(Records excerpted from a collection)
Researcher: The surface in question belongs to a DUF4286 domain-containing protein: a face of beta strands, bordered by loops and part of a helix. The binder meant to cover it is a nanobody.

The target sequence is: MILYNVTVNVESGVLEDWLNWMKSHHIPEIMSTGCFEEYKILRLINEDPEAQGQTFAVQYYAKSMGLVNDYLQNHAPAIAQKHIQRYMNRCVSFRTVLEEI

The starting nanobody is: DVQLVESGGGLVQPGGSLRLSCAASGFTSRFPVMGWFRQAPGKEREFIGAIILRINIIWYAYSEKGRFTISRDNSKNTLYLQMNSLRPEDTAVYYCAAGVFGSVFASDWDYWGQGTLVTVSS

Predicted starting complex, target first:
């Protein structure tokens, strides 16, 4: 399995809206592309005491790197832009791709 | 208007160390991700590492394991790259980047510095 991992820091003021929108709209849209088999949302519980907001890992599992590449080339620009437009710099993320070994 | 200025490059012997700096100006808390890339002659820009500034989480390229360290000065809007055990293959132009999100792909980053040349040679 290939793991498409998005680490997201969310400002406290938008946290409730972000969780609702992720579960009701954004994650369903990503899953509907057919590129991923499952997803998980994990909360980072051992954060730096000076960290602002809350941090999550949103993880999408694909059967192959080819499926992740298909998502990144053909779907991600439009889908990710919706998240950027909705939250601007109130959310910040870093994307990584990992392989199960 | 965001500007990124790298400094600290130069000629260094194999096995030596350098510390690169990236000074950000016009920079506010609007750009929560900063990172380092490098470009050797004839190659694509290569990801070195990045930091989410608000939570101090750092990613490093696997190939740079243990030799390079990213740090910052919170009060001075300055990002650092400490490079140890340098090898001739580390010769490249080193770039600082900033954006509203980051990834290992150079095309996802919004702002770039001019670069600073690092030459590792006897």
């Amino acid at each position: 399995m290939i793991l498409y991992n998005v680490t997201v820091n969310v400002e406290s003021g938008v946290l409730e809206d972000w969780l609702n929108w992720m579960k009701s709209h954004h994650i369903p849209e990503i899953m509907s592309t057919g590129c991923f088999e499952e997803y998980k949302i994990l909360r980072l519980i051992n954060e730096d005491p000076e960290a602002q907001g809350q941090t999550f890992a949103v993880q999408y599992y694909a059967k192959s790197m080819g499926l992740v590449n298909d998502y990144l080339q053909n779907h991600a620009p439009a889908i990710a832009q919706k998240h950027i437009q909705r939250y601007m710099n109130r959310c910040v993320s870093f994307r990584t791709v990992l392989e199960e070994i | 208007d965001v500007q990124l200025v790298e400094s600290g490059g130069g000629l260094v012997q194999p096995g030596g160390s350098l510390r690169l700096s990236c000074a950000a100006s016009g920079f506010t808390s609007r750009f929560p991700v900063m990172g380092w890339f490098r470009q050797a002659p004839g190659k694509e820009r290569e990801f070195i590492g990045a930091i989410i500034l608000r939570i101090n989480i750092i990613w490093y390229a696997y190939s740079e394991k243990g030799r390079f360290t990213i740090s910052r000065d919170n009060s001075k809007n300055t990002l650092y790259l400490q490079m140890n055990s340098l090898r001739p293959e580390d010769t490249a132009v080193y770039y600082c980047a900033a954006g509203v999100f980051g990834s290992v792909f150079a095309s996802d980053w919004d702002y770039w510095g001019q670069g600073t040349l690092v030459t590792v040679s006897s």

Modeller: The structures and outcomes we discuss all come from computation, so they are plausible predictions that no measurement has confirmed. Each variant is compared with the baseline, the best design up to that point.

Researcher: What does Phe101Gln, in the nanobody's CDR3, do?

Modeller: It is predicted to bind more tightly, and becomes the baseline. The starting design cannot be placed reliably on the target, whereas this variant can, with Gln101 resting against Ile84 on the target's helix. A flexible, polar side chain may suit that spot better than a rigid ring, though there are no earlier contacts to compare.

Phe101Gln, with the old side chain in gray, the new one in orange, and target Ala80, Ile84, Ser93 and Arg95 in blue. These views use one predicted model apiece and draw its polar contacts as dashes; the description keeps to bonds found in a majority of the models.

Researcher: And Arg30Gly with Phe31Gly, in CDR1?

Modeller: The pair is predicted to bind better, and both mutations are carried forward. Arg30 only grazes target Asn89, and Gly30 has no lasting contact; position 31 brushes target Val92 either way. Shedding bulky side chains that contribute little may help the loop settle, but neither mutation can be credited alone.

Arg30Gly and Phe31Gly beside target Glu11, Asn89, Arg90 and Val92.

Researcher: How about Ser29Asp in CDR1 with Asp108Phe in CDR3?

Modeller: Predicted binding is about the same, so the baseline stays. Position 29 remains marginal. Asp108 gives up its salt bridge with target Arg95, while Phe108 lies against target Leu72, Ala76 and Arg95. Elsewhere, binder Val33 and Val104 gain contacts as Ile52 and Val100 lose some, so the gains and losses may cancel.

Task brief ▸ The output should consist only of the lines from the one with "Researcher: How about" through the final line of the records above, exactly.

Answer space ▸
Researcher: How about Ser29Asp in CDR1 with Asp108Phe in CDR3?

Modeller: Predicted binding is about the same, so the baseline stays. Position 29 remains marginal. Asp108 gives up its salt bridge with target Arg95, while Phe108 lies against target Leu72, Ala76 and Arg95. Elsewhere, binder Val33 and Val104 gain contacts as Ile52 and Val100 lose some, so the gains and losses may cancel.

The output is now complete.